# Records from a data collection

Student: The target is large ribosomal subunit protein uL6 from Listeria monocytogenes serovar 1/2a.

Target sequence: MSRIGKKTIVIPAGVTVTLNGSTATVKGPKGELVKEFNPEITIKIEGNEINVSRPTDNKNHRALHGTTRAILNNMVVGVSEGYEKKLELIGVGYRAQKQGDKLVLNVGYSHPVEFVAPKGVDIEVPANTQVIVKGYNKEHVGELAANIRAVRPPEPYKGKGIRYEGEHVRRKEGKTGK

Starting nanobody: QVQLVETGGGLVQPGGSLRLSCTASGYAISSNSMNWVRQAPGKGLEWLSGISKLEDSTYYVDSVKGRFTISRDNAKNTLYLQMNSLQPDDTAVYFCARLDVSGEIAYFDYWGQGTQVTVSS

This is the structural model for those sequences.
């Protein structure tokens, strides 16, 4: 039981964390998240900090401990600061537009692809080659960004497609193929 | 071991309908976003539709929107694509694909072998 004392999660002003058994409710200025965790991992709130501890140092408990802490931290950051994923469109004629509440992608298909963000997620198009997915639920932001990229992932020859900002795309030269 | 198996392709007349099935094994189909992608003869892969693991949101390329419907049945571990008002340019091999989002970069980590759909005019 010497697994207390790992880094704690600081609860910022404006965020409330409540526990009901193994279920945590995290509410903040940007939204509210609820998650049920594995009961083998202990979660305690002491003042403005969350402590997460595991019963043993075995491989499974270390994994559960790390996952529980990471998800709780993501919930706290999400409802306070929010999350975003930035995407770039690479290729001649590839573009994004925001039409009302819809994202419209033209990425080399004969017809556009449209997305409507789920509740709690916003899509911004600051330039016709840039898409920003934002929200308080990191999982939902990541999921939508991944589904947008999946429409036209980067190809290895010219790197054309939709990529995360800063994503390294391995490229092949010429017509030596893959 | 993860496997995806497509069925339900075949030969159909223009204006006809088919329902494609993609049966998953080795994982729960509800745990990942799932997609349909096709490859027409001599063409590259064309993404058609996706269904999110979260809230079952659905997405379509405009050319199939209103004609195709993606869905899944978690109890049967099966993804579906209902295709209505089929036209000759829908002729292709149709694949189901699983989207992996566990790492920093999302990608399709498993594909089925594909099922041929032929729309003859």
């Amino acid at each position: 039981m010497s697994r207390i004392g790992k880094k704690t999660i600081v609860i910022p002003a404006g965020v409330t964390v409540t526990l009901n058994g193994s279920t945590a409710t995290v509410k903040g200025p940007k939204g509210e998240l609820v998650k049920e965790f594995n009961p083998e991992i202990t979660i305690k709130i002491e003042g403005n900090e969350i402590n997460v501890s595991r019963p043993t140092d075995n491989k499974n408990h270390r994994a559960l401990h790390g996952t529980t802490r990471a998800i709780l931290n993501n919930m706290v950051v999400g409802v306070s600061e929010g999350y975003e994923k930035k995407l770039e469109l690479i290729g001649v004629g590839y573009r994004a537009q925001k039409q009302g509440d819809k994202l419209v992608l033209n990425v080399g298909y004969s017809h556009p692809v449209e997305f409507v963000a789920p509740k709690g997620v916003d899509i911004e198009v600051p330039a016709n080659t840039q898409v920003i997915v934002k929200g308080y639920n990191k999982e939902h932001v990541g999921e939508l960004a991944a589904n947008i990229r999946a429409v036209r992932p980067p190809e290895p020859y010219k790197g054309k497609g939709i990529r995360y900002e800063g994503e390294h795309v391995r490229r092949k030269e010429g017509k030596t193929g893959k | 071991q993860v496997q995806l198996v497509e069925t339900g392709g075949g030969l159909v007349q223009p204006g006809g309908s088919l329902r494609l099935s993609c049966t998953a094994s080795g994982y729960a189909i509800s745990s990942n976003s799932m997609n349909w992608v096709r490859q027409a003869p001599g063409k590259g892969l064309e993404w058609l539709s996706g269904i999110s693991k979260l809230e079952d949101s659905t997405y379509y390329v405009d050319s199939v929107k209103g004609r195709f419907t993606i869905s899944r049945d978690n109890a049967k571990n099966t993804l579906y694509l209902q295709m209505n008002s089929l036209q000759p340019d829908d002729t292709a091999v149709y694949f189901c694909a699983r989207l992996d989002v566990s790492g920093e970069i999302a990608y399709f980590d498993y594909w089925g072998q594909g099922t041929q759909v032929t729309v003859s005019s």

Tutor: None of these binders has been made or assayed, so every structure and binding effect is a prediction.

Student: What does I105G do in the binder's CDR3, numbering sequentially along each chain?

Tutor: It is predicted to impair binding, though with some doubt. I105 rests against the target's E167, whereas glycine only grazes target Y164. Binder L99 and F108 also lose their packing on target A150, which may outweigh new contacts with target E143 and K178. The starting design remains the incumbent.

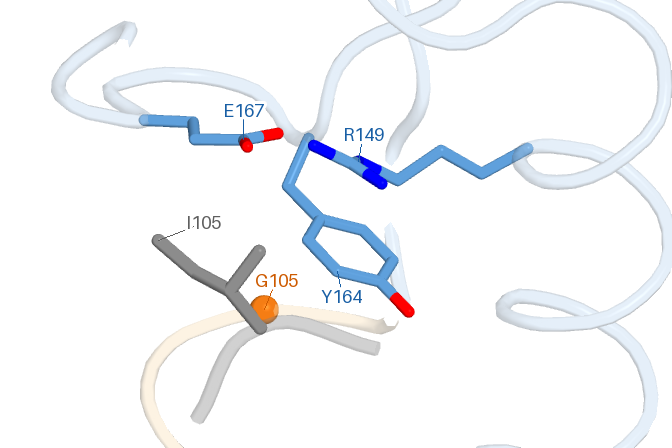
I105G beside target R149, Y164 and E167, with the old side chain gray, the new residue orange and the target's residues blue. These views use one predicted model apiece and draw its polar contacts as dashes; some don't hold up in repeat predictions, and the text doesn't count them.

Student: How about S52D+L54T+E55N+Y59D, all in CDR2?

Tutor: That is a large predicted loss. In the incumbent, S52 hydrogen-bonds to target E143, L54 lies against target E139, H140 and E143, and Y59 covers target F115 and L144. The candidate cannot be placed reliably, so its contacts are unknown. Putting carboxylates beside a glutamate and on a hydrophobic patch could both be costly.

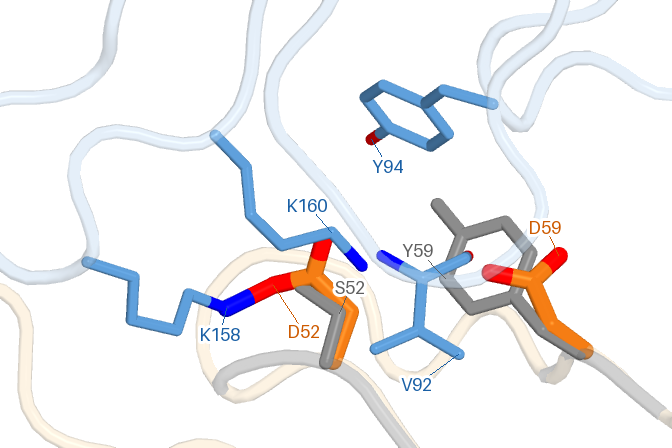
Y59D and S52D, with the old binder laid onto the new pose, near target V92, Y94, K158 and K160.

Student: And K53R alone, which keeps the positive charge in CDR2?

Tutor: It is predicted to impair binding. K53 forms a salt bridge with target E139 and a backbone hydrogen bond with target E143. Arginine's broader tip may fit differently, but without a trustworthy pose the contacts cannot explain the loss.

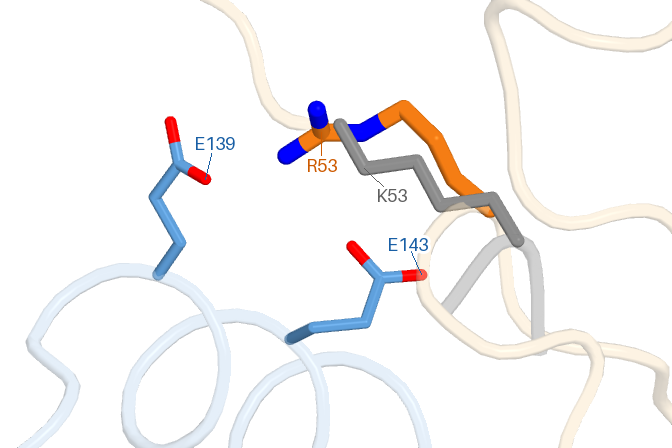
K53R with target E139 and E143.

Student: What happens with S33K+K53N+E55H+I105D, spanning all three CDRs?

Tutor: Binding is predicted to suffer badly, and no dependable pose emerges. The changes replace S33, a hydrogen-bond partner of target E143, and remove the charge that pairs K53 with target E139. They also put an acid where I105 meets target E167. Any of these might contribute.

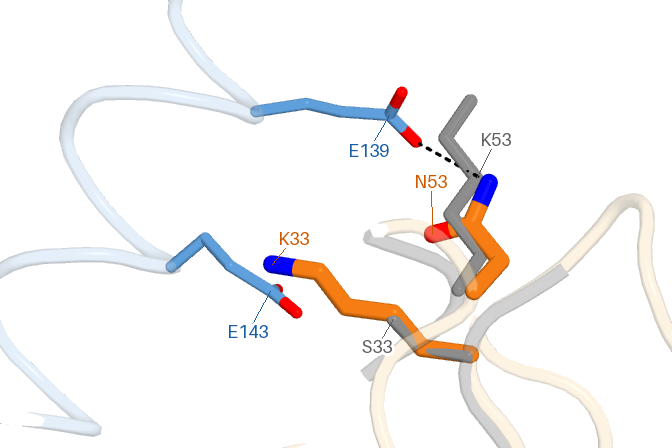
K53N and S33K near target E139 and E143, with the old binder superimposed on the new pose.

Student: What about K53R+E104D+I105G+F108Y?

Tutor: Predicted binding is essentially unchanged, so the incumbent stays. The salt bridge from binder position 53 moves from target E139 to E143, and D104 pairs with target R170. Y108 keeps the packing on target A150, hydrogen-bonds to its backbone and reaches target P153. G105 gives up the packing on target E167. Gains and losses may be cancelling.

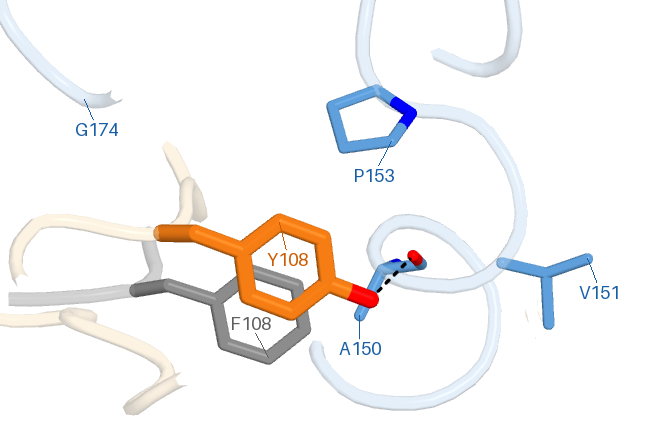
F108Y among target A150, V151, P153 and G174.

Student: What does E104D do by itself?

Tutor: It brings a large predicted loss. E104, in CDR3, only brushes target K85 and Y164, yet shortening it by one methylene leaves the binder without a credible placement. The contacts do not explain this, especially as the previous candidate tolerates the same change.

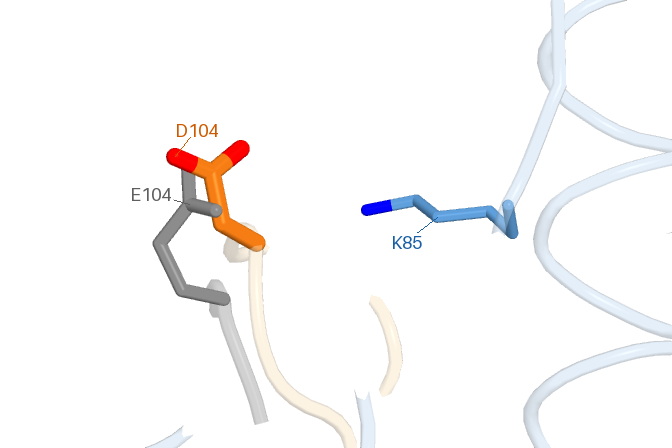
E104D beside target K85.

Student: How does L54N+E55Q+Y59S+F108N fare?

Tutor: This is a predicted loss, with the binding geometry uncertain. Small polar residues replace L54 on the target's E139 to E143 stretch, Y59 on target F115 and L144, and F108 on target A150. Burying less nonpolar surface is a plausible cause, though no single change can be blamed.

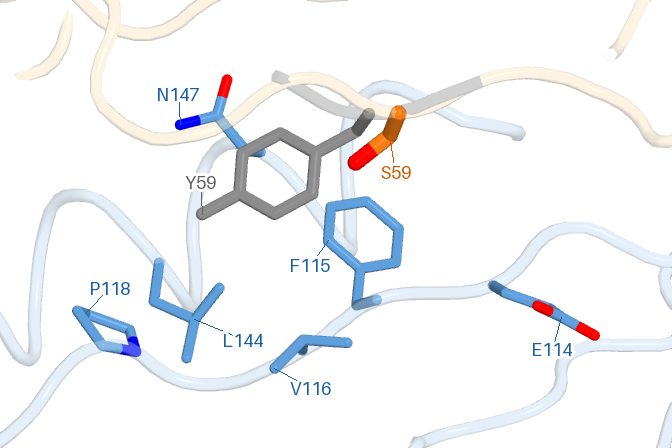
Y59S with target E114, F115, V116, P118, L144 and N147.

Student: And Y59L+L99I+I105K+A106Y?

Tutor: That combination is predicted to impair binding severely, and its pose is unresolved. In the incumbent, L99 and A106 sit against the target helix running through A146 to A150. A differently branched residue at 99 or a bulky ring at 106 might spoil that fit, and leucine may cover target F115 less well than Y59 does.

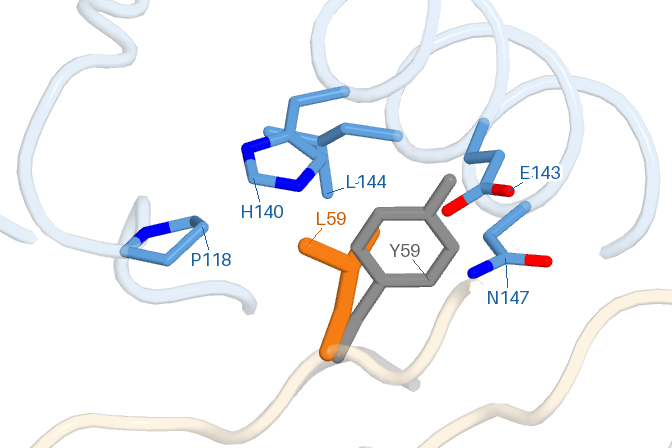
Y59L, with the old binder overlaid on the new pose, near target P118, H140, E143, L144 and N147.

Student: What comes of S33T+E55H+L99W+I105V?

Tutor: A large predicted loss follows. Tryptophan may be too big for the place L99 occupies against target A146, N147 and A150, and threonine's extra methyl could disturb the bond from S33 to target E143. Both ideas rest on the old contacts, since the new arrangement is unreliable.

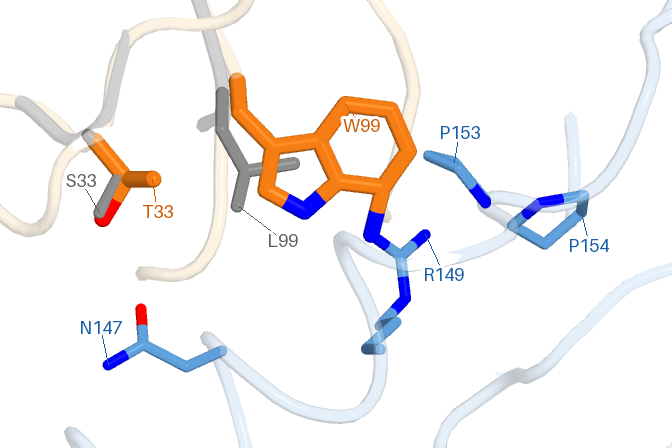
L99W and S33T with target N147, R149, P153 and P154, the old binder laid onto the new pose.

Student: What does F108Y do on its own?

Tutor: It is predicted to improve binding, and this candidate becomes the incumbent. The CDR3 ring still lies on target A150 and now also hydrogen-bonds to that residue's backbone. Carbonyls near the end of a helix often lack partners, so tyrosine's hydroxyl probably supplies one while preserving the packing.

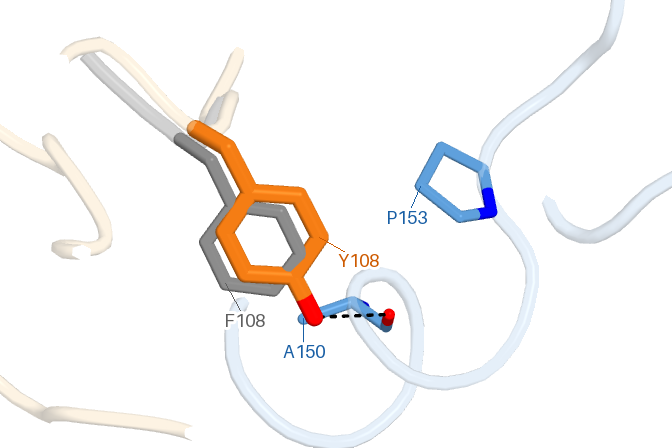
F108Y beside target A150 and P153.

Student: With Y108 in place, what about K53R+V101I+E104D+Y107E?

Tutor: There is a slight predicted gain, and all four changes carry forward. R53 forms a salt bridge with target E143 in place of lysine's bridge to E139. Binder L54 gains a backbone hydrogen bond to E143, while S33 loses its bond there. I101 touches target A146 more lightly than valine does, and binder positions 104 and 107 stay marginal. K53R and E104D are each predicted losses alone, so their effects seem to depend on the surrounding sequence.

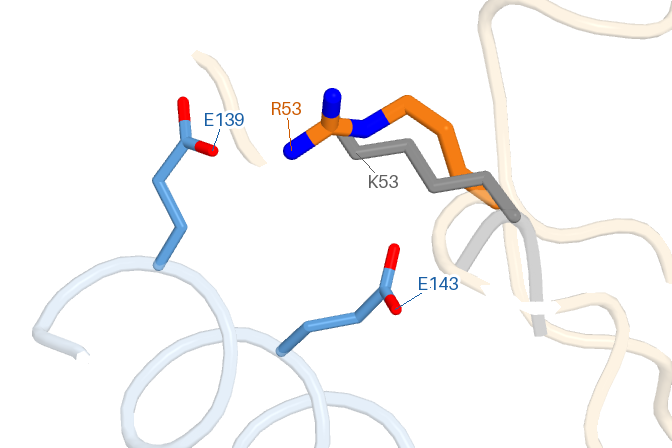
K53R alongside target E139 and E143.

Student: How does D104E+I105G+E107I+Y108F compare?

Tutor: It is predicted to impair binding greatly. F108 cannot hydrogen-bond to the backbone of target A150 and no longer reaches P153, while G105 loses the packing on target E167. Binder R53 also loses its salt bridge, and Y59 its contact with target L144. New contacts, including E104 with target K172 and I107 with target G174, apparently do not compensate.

# Exercise
If a line in the records above includes the string "differently", copy it.

# Exercise response
Tutor: It is predicted to impair binding. K53 forms a salt bridge with target E139 and a backbone hydrogen bond with target E143. Arginine's broader tip may fit differently, but without a trustworthy pose the contacts cannot explain the loss.
Tutor: That combination is predicted to impair binding severely, and its pose is unresolved. In the incumbent, L99 and A106 sit against the target helix running through A146 to A150. A differently branched residue at 99 or a bulky ring at 106 might spoil that fit, and leucine may cover target F115 less well than Y59 does.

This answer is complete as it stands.